**The problem**. Return each record word for word, keeping none of its pictures.

**Data shown**.
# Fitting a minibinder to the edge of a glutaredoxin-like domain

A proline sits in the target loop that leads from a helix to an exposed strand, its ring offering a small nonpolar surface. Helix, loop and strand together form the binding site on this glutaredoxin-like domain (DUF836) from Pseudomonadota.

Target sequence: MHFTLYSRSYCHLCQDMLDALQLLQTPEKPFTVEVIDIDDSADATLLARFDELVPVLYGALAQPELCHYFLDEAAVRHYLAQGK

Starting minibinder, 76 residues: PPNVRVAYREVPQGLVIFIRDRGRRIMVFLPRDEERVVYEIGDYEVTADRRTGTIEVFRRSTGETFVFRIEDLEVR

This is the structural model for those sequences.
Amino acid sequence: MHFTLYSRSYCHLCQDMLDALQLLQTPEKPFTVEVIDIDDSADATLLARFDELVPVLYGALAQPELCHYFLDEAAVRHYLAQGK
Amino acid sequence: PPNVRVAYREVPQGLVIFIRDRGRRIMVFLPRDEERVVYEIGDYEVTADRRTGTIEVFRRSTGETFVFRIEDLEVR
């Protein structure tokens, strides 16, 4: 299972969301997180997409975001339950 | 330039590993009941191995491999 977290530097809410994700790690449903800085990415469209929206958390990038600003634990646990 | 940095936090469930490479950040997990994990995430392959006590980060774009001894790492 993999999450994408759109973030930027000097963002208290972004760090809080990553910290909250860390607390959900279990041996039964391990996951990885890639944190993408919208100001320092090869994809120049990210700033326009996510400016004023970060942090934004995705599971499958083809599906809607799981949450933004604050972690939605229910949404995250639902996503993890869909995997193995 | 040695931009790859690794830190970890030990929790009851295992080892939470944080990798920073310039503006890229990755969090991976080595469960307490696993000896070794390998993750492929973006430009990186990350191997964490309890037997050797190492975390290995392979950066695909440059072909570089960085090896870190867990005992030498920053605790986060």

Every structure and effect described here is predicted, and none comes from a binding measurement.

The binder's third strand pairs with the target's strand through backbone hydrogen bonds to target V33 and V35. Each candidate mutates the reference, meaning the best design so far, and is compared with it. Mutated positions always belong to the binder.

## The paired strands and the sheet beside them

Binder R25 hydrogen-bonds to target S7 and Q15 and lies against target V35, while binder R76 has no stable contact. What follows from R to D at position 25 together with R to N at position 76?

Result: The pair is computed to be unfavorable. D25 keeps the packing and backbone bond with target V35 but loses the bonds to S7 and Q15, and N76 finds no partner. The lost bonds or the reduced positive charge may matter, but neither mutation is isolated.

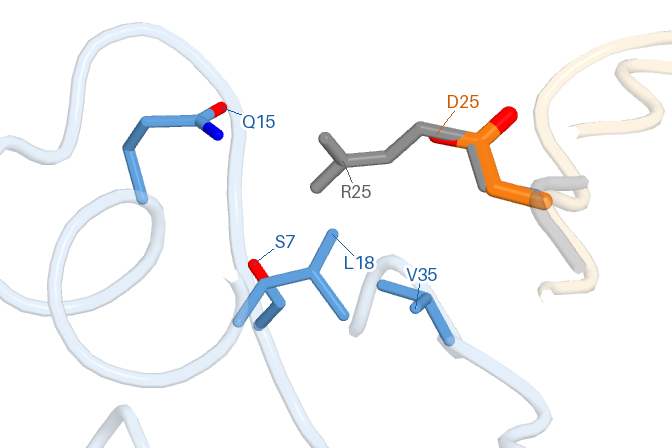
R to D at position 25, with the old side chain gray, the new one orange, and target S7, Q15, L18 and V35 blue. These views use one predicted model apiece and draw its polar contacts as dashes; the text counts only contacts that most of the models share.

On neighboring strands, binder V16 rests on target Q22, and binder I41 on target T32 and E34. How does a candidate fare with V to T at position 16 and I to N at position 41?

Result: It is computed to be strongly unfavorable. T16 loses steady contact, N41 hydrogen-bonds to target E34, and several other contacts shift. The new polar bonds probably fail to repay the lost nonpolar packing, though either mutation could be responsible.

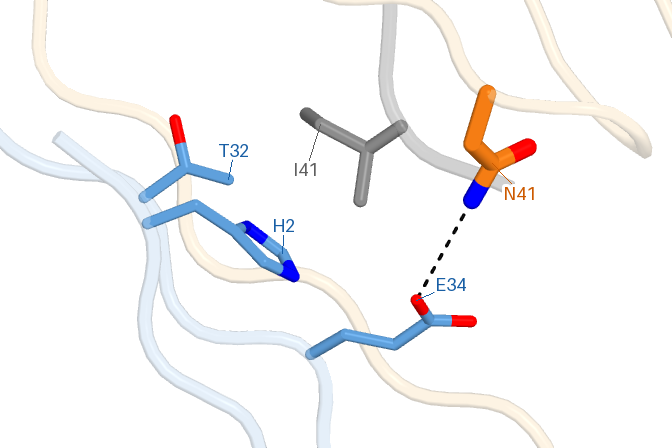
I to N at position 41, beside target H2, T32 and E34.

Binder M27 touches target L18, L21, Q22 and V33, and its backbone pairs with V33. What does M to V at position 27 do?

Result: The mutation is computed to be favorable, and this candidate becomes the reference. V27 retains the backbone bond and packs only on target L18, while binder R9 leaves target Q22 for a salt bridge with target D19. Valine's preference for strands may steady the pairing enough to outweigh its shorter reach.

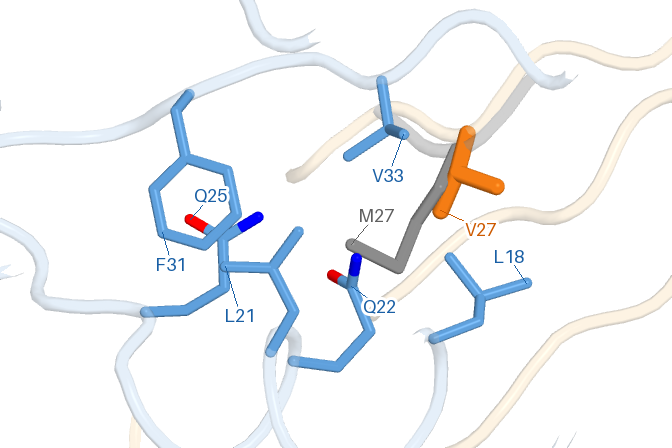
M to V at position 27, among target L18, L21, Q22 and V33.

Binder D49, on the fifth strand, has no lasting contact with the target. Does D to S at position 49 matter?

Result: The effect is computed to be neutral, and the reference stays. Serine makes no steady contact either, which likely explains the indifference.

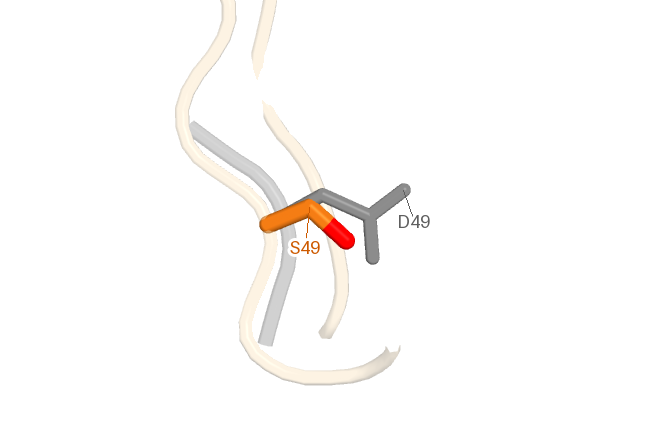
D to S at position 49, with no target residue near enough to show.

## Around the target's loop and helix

**Written response**.
# Fitting a minibinder to the edge of a glutaredoxin-like domain

A proline sits in the target loop that leads from a helix to an exposed strand, its ring offering a small nonpolar surface. Helix, loop and strand together form the binding site on this glutaredoxin-like domain (DUF836) from Pseudomonadota.

Target sequence: MHFTLYSRSYCHLCQDMLDALQLLQTPEKPFTVEVIDIDDSADATLLARFDELVPVLYGALAQPELCHYFLDEAAVRHYLAQGK

Starting minibinder, 76 residues: PPNVRVAYREVPQGLVIFIRDRGRRIMVFLPRDEERVVYEIGDYEVTADRRTGTIEVFRRSTGETFVFRIEDLEVR

This is the structural model for those sequences.
Amino acid sequence: MHFTLYSRSYCHLCQDMLDALQLLQTPEKPFTVEVIDIDDSADATLLARFDELVPVLYGALAQPELCHYFLDEAAVRHYLAQGK
Amino acid sequence: PPNVRVAYREVPQGLVIFIRDRGRRIMVFLPRDEERVVYEIGDYEVTADRRTGTIEVFRRSTGETFVFRIEDLEVR
């Protein structure tokens, strides 16, 4: 299972969301997180997409975001339950 | 330039590993009941191995491999 977290530097809410994700790690449903800085990415469209929206958390990038600003634990646990 | 940095936090469930490479950040997990994990995430392959006590980060774009001894790492 993999999450994408759109973030930027000097963002208290972004760090809080990553910290909250860390607390959900279990041996039964391990996951990885890639944190993408919208100001320092090869994809120049990210700033326009996510400016004023970060942090934004995705599971499958083809599906809607799981949450933004604050972690939605229910949404995250639902996503993890869909995997193995 | 040695931009790859690794830190970890030990929790009851295992080892939470944080990798920073310039503006890229990755969090991976080595469960307490696993000896070794390998993750492929973006430009990186990350191997964490309890037997050797190492975390290995392979950066695909440059072909570089960085090896870190867990005992030498920053605790986060």

Every structure and effect described here is predicted, and none comes from a binding measurement.

The binder's third strand pairs with the target's strand through backbone hydrogen bonds to target V33 and V35. Each candidate mutates the reference, meaning the best design so far, and is compared with it. Mutated positions always belong to the binder.

## The paired strands and the sheet beside them

Binder R25 hydrogen-bonds to target S7 and Q15 and lies against target V35, while binder R76 has no stable contact. What follows from R to D at position 25 together with R to N at position 76?

Result: The pair is computed to be unfavorable. D25 keeps the packing and backbone bond with target V35 but loses the bonds to S7 and Q15, and N76 finds no partner. The lost bonds or the reduced positive charge may matter, but neither mutation is isolated.

R to D at position 25, with the old side chain gray, the new one orange, and target S7, Q15, L18 and V35 blue. These views use one predicted model apiece and draw its polar contacts as dashes; the text counts only contacts that most of the models share.

On neighboring strands, binder V16 rests on target Q22, and binder I41 on target T32 and E34. How does a candidate fare with V to T at position 16 and I to N at position 41?

Result: It is computed to be strongly unfavorable. T16 loses steady contact, N41 hydrogen-bonds to target E34, and several other contacts shift. The new polar bonds probably fail to repay the lost nonpolar packing, though either mutation could be responsible.

I to N at position 41, beside target H2, T32 and E34.

Binder M27 touches target L18, L21, Q22 and V33, and its backbone pairs with V33. What does M to V at position 27 do?

Result: The mutation is computed to be favorable, and this candidate becomes the reference. V27 retains the backbone bond and packs only on target L18, while binder R9 leaves target Q22 for a salt bridge with target D19. Valine's preference for strands may steady the pairing enough to outweigh its shorter reach.

M to V at position 27, among target L18, L21, Q22 and V33.

Binder D49, on the fifth strand, has no lasting contact with the target. Does D to S at position 49 matter?

Result: The effect is computed to be neutral, and the reference stays. Serine makes no steady contact either, which likely explains the indifference.

D to S at position 49, with no target residue near enough to show.

## Around the target's loop and helix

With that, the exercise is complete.